● **TO DO**
Print exactly the lines below between the line containing "Problem 5. Do" and the line containing "Problem 6. Identify", counting both of those lines. Leave pictures out.

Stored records
:::::
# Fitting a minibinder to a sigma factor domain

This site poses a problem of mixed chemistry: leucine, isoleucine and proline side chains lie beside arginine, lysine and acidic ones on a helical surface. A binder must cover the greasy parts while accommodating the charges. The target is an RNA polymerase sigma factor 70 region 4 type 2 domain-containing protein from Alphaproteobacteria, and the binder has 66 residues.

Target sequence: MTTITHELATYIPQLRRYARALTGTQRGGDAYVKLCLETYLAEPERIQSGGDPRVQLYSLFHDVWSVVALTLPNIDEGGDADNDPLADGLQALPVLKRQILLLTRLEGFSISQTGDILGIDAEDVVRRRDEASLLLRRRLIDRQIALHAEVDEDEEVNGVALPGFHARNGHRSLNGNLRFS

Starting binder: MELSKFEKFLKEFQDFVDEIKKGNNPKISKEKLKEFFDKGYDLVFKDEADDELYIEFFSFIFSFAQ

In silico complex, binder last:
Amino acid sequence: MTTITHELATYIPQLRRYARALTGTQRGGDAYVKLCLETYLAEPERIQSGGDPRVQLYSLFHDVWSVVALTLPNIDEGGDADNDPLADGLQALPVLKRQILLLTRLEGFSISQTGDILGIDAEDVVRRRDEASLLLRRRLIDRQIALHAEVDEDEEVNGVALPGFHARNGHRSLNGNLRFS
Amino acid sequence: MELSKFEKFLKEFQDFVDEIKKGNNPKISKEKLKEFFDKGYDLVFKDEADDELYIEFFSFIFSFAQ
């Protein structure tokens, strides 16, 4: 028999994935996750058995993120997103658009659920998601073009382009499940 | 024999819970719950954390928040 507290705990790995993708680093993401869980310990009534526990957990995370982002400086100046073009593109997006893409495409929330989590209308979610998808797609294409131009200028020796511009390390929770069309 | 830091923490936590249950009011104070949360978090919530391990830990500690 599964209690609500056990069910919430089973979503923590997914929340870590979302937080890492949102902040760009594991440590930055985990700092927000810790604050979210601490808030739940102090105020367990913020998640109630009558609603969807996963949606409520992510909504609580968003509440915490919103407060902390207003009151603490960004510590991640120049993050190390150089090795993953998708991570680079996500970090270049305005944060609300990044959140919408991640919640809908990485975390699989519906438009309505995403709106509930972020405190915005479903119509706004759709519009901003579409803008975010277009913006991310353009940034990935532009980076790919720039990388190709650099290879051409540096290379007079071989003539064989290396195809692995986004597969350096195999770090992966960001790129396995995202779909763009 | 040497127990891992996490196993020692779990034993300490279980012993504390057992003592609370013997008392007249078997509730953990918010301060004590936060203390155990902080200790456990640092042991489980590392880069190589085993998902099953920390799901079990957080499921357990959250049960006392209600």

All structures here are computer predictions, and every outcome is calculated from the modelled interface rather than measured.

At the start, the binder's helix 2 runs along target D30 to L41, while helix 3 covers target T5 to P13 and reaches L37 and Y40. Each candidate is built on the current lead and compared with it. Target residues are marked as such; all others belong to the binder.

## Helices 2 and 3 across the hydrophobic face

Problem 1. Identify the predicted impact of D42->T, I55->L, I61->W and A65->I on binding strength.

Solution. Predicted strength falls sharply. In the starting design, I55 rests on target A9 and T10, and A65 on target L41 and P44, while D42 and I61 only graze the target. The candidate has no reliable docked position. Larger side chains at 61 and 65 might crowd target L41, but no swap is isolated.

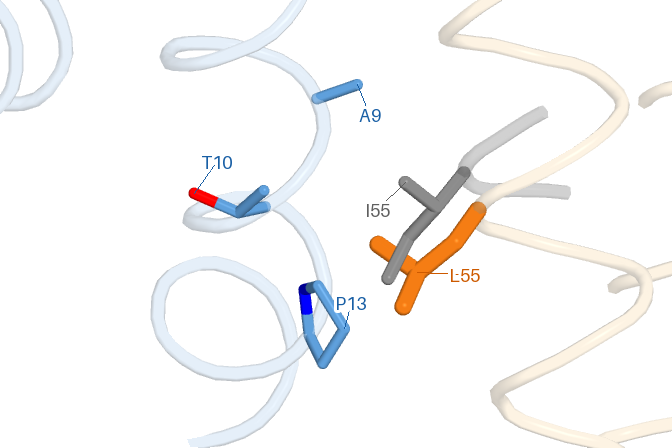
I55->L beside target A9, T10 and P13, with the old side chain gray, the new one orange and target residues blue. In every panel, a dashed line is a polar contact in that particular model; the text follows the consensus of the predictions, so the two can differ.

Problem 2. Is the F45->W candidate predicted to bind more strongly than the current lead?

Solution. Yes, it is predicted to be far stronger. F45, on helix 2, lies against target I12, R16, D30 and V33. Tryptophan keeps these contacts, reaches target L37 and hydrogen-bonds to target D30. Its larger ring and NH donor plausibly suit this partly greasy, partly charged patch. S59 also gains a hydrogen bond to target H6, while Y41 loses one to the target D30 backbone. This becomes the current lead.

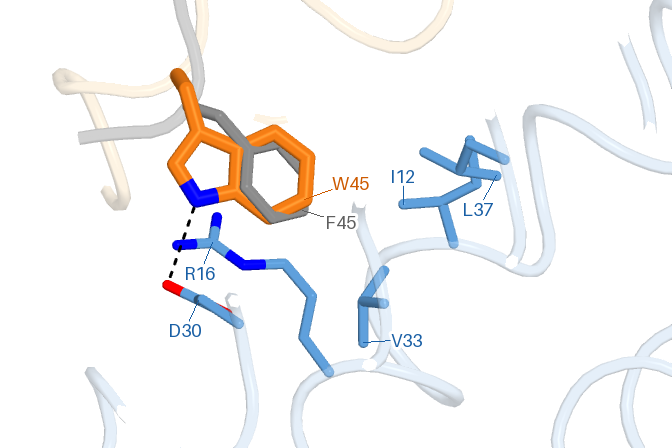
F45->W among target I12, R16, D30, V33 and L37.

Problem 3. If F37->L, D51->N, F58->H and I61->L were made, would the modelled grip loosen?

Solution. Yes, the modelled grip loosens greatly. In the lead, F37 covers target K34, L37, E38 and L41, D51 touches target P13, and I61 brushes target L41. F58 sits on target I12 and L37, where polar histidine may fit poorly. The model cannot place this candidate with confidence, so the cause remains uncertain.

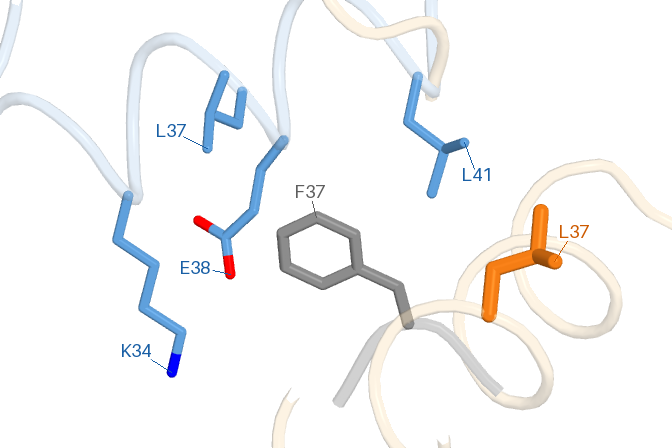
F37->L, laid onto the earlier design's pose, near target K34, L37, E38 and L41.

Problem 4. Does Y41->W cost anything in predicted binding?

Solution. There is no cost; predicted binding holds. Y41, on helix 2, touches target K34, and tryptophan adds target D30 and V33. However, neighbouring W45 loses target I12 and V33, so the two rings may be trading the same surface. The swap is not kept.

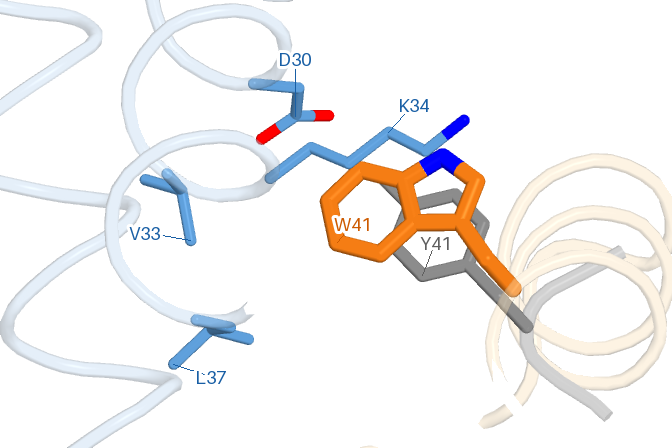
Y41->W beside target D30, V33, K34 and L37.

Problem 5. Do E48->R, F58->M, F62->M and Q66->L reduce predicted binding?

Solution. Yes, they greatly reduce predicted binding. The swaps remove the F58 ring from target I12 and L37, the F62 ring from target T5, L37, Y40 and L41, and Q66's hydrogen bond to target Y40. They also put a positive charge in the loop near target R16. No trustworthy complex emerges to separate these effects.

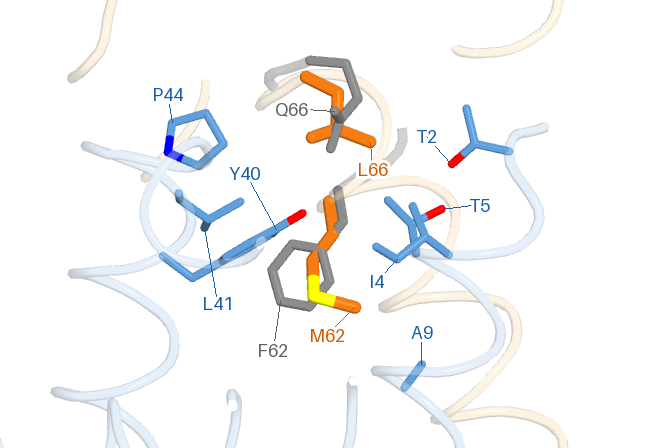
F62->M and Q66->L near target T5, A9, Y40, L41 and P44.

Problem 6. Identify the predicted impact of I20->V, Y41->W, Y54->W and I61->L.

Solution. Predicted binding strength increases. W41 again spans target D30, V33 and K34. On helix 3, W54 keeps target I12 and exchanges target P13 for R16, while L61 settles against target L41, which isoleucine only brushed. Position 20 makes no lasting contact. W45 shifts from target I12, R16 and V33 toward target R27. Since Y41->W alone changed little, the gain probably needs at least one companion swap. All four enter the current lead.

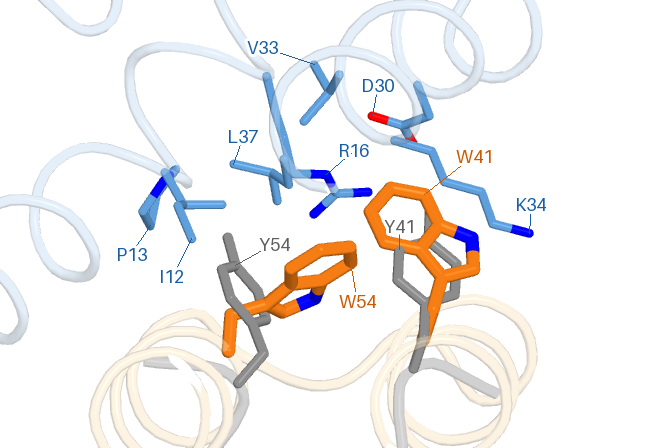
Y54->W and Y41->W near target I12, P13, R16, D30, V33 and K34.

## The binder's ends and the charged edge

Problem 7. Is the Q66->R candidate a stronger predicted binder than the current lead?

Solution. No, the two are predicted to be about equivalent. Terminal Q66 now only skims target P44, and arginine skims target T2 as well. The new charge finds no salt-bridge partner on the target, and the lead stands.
:::::
● **ANSWER SECTION**
Problem 5. Do E48->R, F58->M, F62->M and Q66->L reduce predicted binding?

Solution. Yes, they greatly reduce predicted binding. The swaps remove the F58 ring from target I12 and L37, the F62 ring from target T5, L37, Y40 and L41, and Q66's hydrogen bond to target Y40. They also put a positive charge in the loop near target R16. No trustworthy complex emerges to separate these effects.

F62->M and Q66->L near target T5, A9, Y40, L41 and P44.

Problem 6. Identify the predicted impact of I20->V, Y41->W, Y54->W and I61->L.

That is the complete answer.